There are three recognized forms of common grace. The first is a general beneficence from God toward all creatures. Jesus pointed out that God "makes his sun rise on the evil and on the good, and sends rain on the just and on the unjust" (Matthew 5:45). The Psalmist also said "The Lord is good to all, and his mercy is over all that he has made" (Psalm 145:9). His kindness is evident through the simple, good things that all men enjoy: the rain, the harvest, joy in the heart (Acts 14:17). These things are not reserved only for those who trust God, but are given to all people, even those who are enemies of God. He is patient, merciful, and longsuffering (Nahum 1:3) towards those who reject Him.
The second form of common grace is God's intervention in society, and in the lives of people within society. He proactively restrains sin and protects people from doing evil (Genesis 20:6).

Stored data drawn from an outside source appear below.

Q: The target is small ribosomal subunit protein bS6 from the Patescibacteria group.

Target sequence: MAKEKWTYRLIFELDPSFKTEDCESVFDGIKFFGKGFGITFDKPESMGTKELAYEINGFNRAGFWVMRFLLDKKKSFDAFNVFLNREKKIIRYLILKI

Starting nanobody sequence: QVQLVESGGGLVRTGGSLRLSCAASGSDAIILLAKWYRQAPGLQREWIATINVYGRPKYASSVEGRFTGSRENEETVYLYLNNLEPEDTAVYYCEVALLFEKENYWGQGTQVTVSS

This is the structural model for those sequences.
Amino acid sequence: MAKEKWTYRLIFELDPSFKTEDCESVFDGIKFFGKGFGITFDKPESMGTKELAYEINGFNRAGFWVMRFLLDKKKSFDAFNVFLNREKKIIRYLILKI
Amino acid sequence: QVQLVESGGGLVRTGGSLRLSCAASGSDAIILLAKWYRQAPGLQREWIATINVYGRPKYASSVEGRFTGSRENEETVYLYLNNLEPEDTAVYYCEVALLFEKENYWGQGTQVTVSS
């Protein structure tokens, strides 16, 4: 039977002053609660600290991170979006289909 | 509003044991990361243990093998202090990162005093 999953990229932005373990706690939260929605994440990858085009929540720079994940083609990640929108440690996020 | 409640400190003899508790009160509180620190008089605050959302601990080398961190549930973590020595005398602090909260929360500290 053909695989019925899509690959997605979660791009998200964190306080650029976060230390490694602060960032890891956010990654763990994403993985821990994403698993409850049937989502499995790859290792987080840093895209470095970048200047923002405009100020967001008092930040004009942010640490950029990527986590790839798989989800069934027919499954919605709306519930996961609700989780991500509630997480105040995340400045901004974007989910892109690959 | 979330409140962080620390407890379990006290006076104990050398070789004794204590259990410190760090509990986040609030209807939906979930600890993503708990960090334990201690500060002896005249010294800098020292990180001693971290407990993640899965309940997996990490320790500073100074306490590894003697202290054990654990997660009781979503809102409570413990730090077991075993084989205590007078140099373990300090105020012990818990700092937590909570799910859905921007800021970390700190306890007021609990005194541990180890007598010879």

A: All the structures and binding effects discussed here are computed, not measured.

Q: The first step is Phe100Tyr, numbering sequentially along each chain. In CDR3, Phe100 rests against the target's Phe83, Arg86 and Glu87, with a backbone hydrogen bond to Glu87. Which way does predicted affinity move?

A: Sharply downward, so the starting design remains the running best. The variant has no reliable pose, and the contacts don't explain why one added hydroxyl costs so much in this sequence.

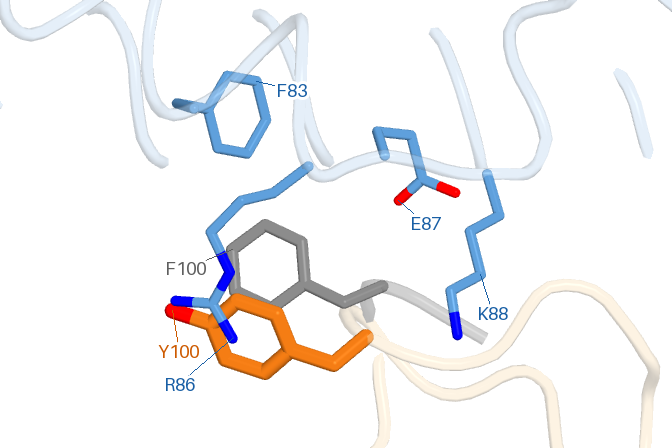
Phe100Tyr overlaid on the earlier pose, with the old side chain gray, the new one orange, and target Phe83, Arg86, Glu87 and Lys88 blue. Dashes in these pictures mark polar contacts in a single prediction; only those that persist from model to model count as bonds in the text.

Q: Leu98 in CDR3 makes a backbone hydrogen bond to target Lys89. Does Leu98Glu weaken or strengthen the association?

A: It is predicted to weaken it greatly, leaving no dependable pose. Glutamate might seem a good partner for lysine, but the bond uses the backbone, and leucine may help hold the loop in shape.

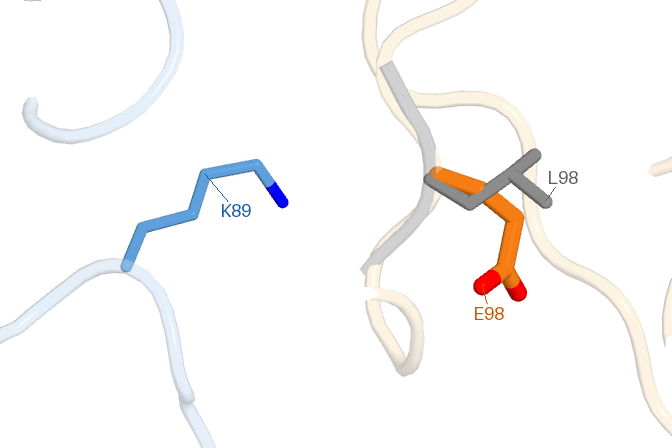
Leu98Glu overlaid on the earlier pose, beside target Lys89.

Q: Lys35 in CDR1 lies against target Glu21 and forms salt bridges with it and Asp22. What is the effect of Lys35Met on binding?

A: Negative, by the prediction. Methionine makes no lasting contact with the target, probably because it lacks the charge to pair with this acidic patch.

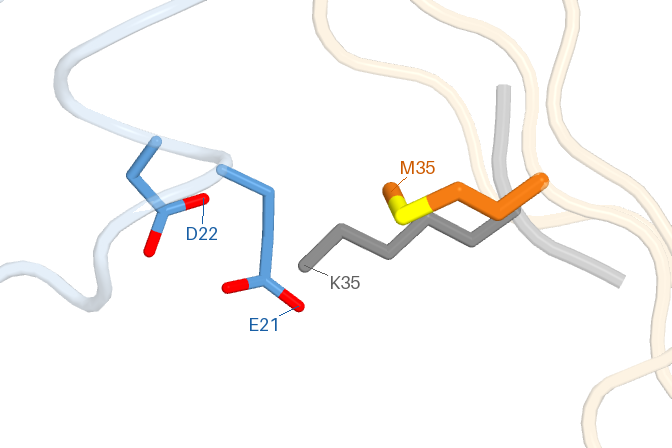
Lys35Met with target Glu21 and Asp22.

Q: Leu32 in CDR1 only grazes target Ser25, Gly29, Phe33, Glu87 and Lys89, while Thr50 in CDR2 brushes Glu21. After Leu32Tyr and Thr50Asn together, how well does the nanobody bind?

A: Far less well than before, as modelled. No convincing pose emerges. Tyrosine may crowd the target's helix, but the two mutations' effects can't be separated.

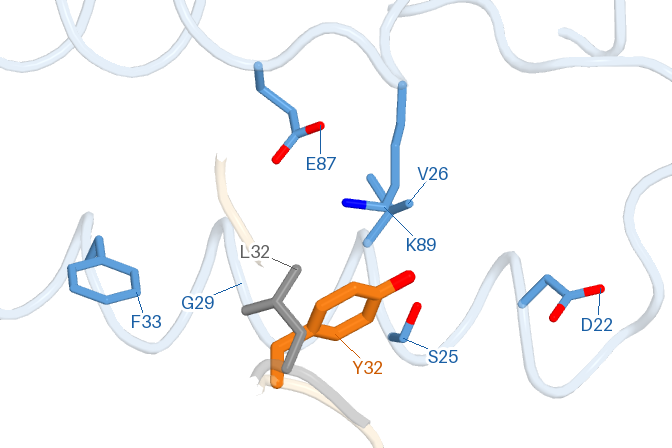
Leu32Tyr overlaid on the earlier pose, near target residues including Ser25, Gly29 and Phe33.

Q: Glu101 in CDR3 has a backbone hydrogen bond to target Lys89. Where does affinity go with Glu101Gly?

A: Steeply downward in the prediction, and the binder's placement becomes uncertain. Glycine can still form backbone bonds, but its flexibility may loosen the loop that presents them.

On the other side of the coin, God intervenes by allowing bad things to happen, or revoking His restraint of evil. This appears to be for the purpose of "giving them over" (Romans 1:28; Psalm 81:11–12). Why is this an example of common grace? How could this possibly be anything but a judgment? Paul, in his letter to Timothy, mentioned two men who were "handed over to Satan that they may learn not to blaspheme" (1 Timothy 1:20). The lure of sin is powerful, but when an individual is given over to the dark side, they find themselves in the grip of a cruel master. God's common grace at times works to "give people over" to sin, in an attempt to show them the truth. The servant of God is then instructed to be gentle with these people, in the hope that "God may perhaps grant them repentance leading to a knowledge of the truth, and they may come to their senses and escape from the snare of the devil, after being captured by him to do his will" (2 Timothy 2:25–26).

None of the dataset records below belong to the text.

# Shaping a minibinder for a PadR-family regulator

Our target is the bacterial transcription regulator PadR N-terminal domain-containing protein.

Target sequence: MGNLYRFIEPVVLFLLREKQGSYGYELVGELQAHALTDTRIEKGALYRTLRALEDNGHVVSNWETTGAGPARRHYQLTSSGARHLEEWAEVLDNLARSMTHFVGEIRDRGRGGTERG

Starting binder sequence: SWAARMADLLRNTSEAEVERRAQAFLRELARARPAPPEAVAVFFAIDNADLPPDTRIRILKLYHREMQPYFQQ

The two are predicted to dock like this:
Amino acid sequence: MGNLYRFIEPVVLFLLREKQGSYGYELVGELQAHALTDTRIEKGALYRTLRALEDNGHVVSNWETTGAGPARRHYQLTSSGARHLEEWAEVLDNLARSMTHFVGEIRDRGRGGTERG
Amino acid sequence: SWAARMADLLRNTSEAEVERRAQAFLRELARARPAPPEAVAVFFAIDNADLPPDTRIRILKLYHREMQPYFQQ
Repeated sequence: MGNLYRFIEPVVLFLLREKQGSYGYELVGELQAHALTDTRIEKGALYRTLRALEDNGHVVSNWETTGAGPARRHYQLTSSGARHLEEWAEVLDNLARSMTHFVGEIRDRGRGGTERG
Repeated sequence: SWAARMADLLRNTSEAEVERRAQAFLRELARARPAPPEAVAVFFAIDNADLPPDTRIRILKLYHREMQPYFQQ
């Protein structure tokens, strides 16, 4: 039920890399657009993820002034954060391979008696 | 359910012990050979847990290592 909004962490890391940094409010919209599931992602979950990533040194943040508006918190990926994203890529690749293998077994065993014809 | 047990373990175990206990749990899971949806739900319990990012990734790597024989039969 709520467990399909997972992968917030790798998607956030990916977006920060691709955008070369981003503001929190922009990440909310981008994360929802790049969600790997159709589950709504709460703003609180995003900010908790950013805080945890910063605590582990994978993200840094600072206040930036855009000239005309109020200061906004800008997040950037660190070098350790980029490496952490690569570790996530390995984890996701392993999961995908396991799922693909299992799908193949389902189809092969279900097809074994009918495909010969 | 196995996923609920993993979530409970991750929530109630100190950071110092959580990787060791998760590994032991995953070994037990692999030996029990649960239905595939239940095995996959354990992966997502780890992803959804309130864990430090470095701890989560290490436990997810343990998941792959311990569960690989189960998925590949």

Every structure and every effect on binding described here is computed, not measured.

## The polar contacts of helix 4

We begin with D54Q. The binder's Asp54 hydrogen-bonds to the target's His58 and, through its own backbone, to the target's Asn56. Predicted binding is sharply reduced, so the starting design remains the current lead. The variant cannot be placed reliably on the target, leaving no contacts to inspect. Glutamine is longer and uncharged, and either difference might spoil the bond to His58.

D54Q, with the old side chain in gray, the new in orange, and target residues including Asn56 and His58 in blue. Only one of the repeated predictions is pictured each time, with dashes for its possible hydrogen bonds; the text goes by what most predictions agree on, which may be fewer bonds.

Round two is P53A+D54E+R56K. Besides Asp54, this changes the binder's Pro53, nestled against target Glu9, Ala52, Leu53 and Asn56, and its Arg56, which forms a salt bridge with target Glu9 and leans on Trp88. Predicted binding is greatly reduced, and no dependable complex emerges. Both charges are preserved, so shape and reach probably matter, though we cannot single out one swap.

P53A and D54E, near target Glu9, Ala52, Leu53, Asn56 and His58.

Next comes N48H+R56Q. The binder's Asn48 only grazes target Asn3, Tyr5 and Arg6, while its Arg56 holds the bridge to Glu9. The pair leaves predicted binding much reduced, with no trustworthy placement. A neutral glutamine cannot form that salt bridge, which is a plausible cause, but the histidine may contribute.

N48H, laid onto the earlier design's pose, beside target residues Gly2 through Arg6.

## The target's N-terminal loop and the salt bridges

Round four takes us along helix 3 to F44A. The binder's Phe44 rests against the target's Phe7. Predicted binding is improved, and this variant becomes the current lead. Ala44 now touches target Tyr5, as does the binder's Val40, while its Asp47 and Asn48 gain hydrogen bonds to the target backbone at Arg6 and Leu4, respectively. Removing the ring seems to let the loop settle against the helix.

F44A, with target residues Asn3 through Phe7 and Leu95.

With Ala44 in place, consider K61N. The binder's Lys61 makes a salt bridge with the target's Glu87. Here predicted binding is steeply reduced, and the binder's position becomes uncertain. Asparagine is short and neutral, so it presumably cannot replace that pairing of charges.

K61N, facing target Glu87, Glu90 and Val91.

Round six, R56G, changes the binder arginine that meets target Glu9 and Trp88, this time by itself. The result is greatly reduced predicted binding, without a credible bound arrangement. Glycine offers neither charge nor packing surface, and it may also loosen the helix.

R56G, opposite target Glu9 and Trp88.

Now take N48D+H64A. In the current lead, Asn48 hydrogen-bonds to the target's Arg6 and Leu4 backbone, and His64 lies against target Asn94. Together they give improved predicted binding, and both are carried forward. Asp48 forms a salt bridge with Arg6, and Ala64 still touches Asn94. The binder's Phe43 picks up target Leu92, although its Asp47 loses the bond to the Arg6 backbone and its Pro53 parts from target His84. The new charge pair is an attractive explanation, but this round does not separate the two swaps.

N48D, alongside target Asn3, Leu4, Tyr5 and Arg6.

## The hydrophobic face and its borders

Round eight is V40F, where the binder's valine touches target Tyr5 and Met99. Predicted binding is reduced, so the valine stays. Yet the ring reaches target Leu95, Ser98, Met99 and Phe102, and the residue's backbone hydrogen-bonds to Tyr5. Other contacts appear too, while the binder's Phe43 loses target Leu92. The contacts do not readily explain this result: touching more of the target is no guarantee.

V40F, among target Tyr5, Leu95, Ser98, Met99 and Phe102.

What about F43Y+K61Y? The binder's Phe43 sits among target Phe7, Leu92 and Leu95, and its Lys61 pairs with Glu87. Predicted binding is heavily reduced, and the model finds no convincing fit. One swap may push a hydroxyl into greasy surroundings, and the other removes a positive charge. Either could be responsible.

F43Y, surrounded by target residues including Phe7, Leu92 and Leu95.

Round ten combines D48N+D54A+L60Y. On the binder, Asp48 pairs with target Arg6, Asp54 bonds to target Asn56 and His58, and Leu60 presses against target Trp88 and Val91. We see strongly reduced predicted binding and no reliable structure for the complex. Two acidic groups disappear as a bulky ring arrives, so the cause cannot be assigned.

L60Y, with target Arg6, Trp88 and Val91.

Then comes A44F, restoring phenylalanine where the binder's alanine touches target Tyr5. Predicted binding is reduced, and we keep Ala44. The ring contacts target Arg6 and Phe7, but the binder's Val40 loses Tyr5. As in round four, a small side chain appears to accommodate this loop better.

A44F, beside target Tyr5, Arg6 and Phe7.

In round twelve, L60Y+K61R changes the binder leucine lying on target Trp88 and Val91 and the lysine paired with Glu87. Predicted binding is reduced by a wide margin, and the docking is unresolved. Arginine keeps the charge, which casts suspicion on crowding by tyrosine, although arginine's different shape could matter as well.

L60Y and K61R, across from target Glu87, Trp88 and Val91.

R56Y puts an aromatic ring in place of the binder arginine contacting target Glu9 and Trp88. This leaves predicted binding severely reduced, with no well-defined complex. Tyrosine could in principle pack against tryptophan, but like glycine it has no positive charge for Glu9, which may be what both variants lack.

The third form of common grace comes in civil righteousness. God gives all men the ability to function within a society, to care for one another, to understand good and evil, and to show love and compassion to their fellows. As Paul said, "For when Gentiles [the unbelieving], who do not have the law, by nature do what the law requires, they are a law to themselves, even though they do not have the law" (Romans 2:14). The heart of man understands innately that some things are good and some things are evil and harmful. If this form of common grace did not exist, and this understanding was reserved only for those who trust the Lord, society would be utter chaos.

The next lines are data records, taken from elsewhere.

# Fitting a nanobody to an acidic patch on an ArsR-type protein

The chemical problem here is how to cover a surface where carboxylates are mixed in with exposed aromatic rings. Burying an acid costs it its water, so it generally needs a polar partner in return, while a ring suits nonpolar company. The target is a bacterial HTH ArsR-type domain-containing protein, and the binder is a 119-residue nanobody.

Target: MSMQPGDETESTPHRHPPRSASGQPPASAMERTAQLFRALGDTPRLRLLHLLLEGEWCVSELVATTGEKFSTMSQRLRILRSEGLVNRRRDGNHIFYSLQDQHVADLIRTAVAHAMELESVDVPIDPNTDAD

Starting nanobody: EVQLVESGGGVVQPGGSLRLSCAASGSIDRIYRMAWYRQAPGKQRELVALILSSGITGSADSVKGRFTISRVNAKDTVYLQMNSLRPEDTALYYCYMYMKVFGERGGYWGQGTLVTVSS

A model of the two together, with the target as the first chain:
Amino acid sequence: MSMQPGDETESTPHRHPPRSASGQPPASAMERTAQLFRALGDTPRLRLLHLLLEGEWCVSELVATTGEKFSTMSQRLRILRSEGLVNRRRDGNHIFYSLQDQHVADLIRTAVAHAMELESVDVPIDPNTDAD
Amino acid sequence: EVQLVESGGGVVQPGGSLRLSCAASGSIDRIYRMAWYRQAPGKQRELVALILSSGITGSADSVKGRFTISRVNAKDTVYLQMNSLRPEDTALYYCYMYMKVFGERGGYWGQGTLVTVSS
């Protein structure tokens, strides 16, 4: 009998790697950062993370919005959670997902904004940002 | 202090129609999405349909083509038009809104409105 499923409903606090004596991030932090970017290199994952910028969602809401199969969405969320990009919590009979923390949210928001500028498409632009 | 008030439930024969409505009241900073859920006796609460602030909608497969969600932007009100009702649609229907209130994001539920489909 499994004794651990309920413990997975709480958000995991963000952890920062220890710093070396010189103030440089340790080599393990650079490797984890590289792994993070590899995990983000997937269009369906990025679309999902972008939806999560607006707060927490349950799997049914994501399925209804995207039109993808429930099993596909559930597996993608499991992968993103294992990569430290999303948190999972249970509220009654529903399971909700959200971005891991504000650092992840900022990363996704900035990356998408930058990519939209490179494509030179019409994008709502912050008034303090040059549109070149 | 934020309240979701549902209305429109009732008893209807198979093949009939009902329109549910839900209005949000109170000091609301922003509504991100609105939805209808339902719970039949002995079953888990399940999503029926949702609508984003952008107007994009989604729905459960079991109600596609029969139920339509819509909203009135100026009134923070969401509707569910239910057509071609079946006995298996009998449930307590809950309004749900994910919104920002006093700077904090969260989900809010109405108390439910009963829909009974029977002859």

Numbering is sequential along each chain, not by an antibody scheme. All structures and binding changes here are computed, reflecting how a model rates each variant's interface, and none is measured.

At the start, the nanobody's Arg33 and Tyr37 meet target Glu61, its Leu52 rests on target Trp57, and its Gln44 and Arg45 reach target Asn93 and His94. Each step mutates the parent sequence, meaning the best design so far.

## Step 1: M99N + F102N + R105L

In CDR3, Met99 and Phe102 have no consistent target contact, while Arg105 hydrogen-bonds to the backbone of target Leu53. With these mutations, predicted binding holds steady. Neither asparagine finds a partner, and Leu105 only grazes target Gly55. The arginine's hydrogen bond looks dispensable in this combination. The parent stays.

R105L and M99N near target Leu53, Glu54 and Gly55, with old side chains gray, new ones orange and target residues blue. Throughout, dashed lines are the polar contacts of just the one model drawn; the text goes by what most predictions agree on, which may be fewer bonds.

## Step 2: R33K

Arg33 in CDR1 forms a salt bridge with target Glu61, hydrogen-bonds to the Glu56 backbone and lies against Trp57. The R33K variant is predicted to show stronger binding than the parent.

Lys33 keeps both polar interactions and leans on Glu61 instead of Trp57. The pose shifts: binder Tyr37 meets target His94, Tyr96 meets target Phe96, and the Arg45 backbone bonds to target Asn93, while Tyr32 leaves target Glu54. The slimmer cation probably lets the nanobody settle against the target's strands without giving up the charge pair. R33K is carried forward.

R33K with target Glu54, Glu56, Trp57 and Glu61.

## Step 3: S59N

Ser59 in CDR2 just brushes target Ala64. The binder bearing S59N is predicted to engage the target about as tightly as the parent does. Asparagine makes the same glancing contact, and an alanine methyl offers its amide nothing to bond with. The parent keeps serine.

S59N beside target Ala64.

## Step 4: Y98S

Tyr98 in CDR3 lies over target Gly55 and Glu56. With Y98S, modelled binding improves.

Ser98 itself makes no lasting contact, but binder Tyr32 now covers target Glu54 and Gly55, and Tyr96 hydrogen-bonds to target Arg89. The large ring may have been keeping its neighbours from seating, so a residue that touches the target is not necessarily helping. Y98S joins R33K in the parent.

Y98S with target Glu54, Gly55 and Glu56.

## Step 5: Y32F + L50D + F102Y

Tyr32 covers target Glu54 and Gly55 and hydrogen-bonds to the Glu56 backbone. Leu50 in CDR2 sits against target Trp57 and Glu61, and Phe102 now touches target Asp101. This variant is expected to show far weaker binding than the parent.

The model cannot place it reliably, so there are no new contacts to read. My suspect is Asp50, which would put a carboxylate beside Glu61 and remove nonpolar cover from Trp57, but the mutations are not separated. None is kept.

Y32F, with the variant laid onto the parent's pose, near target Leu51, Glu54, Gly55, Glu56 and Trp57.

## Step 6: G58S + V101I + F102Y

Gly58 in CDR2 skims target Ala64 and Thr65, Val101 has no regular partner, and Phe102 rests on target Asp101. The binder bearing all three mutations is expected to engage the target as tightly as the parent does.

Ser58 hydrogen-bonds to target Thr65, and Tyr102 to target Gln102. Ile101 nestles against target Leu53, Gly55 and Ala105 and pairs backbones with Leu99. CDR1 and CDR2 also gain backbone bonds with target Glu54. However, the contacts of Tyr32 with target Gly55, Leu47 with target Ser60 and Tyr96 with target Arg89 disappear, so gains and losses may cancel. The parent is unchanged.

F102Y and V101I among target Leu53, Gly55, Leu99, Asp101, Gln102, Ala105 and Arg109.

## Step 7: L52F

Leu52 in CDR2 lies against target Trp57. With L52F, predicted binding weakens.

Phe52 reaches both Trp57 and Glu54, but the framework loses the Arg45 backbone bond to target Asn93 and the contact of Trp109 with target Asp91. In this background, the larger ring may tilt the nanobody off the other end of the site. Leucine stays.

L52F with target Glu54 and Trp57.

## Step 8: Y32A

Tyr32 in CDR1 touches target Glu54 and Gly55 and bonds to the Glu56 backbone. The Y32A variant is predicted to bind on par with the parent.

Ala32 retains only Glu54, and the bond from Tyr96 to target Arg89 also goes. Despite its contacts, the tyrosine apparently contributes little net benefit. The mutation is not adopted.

It has been said that a Christian is just a beggar who knows where to find the bread. Believers and unbelievers are essentially the same. Under common grace, we all have the same experiences, and enjoy the same blessings from God, and endure the same hardships. The only difference is that a believer agrees with God and trusts in Him. Despite common grace, there is no cure for evil, either in society or in the individual. Believers are awakened to this knowledge, and seek relief and rescue in Christ (Romans 5:1–11).